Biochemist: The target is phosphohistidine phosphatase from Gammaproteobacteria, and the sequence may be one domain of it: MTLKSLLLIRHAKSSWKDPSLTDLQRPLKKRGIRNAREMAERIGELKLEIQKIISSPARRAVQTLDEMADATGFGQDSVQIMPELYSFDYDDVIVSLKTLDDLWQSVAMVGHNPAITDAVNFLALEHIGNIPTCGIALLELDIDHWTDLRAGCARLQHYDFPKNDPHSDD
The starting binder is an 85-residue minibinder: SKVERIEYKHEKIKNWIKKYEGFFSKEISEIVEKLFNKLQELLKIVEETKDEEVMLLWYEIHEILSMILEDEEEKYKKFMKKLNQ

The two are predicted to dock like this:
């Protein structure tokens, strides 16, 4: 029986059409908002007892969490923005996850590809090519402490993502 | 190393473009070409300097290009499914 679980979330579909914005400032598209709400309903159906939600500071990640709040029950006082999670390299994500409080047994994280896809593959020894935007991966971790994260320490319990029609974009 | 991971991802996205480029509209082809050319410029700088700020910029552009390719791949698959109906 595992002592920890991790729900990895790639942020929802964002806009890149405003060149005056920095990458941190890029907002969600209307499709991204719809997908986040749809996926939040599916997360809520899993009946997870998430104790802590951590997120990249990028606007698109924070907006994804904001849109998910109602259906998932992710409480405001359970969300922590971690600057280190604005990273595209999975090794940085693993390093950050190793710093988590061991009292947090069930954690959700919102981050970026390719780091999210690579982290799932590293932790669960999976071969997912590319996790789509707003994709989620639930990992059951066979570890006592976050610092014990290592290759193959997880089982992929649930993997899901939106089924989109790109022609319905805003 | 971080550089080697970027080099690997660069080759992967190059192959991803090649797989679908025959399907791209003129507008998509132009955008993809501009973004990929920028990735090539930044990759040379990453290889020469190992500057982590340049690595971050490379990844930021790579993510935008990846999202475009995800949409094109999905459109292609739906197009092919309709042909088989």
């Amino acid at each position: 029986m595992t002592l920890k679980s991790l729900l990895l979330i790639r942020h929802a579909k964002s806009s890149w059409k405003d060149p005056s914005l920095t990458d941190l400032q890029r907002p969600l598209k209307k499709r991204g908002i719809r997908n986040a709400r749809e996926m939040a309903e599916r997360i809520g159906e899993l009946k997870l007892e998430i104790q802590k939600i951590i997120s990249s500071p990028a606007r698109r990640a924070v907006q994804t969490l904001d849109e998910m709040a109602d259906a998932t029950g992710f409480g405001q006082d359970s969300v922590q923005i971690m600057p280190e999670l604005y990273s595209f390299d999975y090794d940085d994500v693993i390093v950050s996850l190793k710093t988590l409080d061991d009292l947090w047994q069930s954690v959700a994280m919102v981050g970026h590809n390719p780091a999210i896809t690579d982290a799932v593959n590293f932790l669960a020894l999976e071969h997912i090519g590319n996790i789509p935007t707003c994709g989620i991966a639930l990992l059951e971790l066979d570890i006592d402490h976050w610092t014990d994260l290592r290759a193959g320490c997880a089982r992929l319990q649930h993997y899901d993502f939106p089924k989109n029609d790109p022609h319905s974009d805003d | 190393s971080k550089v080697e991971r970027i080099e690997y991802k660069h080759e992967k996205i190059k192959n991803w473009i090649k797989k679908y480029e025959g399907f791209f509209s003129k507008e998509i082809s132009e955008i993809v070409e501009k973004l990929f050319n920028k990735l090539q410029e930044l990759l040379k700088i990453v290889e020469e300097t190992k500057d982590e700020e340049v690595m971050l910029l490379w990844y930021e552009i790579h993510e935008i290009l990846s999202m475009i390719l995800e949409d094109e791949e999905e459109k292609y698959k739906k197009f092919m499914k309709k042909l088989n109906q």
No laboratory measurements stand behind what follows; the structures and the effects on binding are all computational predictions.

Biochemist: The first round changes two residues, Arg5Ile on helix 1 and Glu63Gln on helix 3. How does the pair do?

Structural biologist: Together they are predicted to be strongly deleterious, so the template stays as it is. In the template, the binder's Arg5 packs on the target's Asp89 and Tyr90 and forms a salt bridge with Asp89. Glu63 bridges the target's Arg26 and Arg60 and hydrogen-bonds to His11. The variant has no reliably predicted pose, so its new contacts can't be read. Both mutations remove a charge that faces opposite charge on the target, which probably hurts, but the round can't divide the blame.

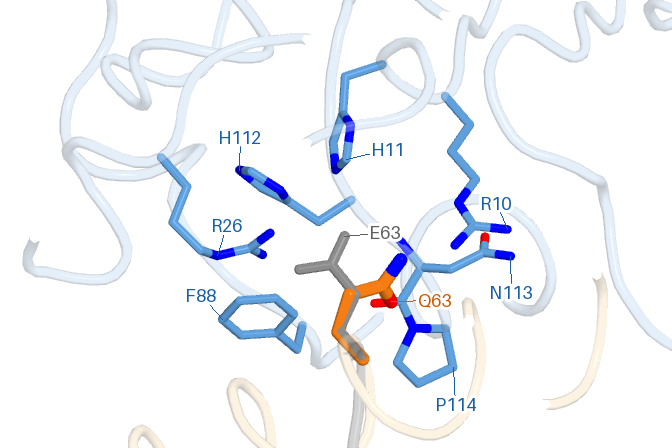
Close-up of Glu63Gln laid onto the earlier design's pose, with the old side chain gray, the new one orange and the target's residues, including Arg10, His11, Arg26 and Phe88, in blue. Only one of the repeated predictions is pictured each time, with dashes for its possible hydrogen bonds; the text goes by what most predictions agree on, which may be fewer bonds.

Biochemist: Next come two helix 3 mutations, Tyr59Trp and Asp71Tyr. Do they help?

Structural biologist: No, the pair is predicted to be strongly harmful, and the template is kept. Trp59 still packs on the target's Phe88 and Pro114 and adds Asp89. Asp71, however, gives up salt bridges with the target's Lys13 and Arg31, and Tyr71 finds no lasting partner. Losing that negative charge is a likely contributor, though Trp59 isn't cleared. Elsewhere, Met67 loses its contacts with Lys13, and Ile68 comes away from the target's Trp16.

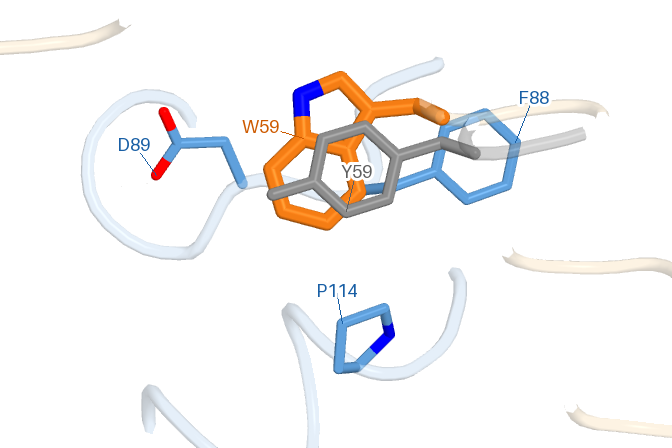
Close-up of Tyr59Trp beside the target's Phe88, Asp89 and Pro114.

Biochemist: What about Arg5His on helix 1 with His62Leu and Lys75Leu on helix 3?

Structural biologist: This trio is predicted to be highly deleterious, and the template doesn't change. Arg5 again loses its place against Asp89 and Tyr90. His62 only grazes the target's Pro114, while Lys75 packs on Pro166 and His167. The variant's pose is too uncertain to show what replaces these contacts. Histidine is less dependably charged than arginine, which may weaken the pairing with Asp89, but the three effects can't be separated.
======
◆ Your assignment ◆
Could you set down the material above word for word while dropping its pictures?

◆ Exercise result ◆
Biochemist: The target is phosphohistidine phosphatase from Gammaproteobacteria, and the sequence may be one domain of it: MTLKSLLLIRHAKSSWKDPSLTDLQRPLKKRGIRNAREMAERIGELKLEIQKIISSPARRAVQTLDEMADATGFGQDSVQIMPELYSFDYDDVIVSLKTLDDLWQSVAMVGHNPAITDAVNFLALEHIGNIPTCGIALLELDIDHWTDLRAGCARLQHYDFPKNDPHSDD
The starting binder is an 85-residue minibinder: SKVERIEYKHEKIKNWIKKYEGFFSKEISEIVEKLFNKLQELLKIVEETKDEEVMLLWYEIHEILSMILEDEEEKYKKFMKKLNQ

The two are predicted to dock like this:
């Protein structure tokens, strides 16, 4: 029986059409908002007892969490923005996850590809090519402490993502 | 190393473009070409300097290009499914 679980979330579909914005400032598209709400309903159906939600500071990640709040029950006082999670390299994500409080047994994280896809593959020894935007991966971790994260320490319990029609974009 | 991971991802996205480029509209082809050319410029700088700020910029552009390719791949698959109906 595992002592920890991790729900990895790639942020929802964002806009890149405003060149005056920095990458941190890029907002969600209307499709991204719809997908986040749809996926939040599916997360809520899993009946997870998430104790802590951590997120990249990028606007698109924070907006994804904001849109998910109602259906998932992710409480405001359970969300922590971690600057280190604005990273595209999975090794940085693993390093950050190793710093988590061991009292947090069930954690959700919102981050970026390719780091999210690579982290799932590293932790669960999976071969997912590319996790789509707003994709989620639930990992059951066979570890006592976050610092014990290592290759193959997880089982992929649930993997899901939106089924989109790109022609319905805003 | 971080550089080697970027080099690997660069080759992967190059192959991803090649797989679908025959399907791209003129507008998509132009955008993809501009973004990929920028990735090539930044990759040379990453290889020469190992500057982590340049690595971050490379990844930021790579993510935008990846999202475009995800949409094109999905459109292609739906197009092919309709042909088989």
């Amino acid at each position: 029986m595992t002592l920890k679980s991790l729900l990895l979330i790639r942020h929802a579909k964002s806009s890149w059409k405003d060149p005056s914005l920095t990458d941190l400032q890029r907002p969600l598209k209307k499709r991204g908002i719809r997908n986040a709400r749809e996926m939040a309903e599916r997360i809520g159906e899993l009946k997870l007892e998430i104790q802590k939600i951590i997120s990249s500071p990028a606007r698109r990640a924070v907006q994804t969490l904001d849109e998910m709040a109602d259906a998932t029950g992710f409480g405001q006082d359970s969300v922590q923005i971690m600057p280190e999670l604005y990273s595209f390299d999975y090794d940085d994500v693993i390093v950050s996850l190793k710093t988590l409080d061991d009292l947090w047994q069930s954690v959700a994280m919102v981050g970026h590809n390719p780091a999210i896809t690579d982290a799932v593959n590293f932790l669960a020894l999976e071969h997912i090519g590319n996790i789509p935007t707003c994709g989620i991966a639930l990992l059951e971790l066979d570890i006592d402490h976050w610092t014990d994260l290592r290759a193959g320490c997880a089982r992929l319990q649930h993997y899901d993502f939106p089924k989109n029609d790109p022609h319905s974009d805003d | 190393s971080k550089v080697e991971r970027i080099e690997y991802k660069h080759e992967k996205i190059k192959n991803w473009i090649k797989k679908y480029e025959g399907f791209f509209s003129k507008e998509i082809s132009e955008i993809v070409e501009k973004l990929f050319n920028k990735l090539q410029e930044l990759l040379k700088i990453v290889e020469e300097t190992k500057d982590e700020e340049v690595m971050l910029l490379w990844y930021e552009i790579h993510e935008i290009l990846s999202m475009i390719l995800e949409d094109e791949e999905e459109k292609y698959k739906k197009f092919m499914k309709k042909l088989n109906q």
No laboratory measurements stand behind what follows; the structures and the effects on binding are all computational predictions.

Biochemist: The first round changes two residues, Arg5Ile on helix 1 and Glu63Gln on helix 3. How does the pair do?

Structural biologist: Together they are predicted to be strongly deleterious, so the template stays as it is. In the template, the binder's Arg5 packs on the target's Asp89 and Tyr90 and forms a salt bridge with Asp89. Glu63 bridges the target's Arg26 and Arg60 and hydrogen-bonds to His11. The variant has no reliably predicted pose, so its new contacts can't be read. Both mutations remove a charge that faces opposite charge on the target, which probably hurts, but the round can't divide the blame.

Close-up of Glu63Gln laid onto the earlier design's pose, with the old side chain gray, the new one orange and the target's residues, including Arg10, His11, Arg26 and Phe88, in blue. Only one of the repeated predictions is pictured each time, with dashes for its possible hydrogen bonds; the text goes by what most predictions agree on, which may be fewer bonds.

Biochemist: Next come two helix 3 mutations, Tyr59Trp and Asp71Tyr. Do they help?

Structural biologist: No, the pair is predicted to be strongly harmful, and the template is kept. Trp59 still packs on the target's Phe88 and Pro114 and adds Asp89. Asp71, however, gives up salt bridges with the target's Lys13 and Arg31, and Tyr71 finds no lasting partner. Losing that negative charge is a likely contributor, though Trp59 isn't cleared. Elsewhere, Met67 loses its contacts with Lys13, and Ile68 comes away from the target's Trp16.

Close-up of Tyr59Trp beside the target's Phe88, Asp89 and Pro114.

Biochemist: What about Arg5His on helix 1 with His62Leu and Lys75Leu on helix 3?

Structural biologist: This trio is predicted to be highly deleterious, and the template doesn't change. Arg5 again loses its place against Asp89 and Tyr90. His62 only grazes the target's Pro114, while Lys75 packs on Pro166 and His167. The variant's pose is too uncertain to show what replaces these contacts. Histidine is less dependably charged than arginine, which may weaken the pairing with Asp89, but the three effects can't be separated.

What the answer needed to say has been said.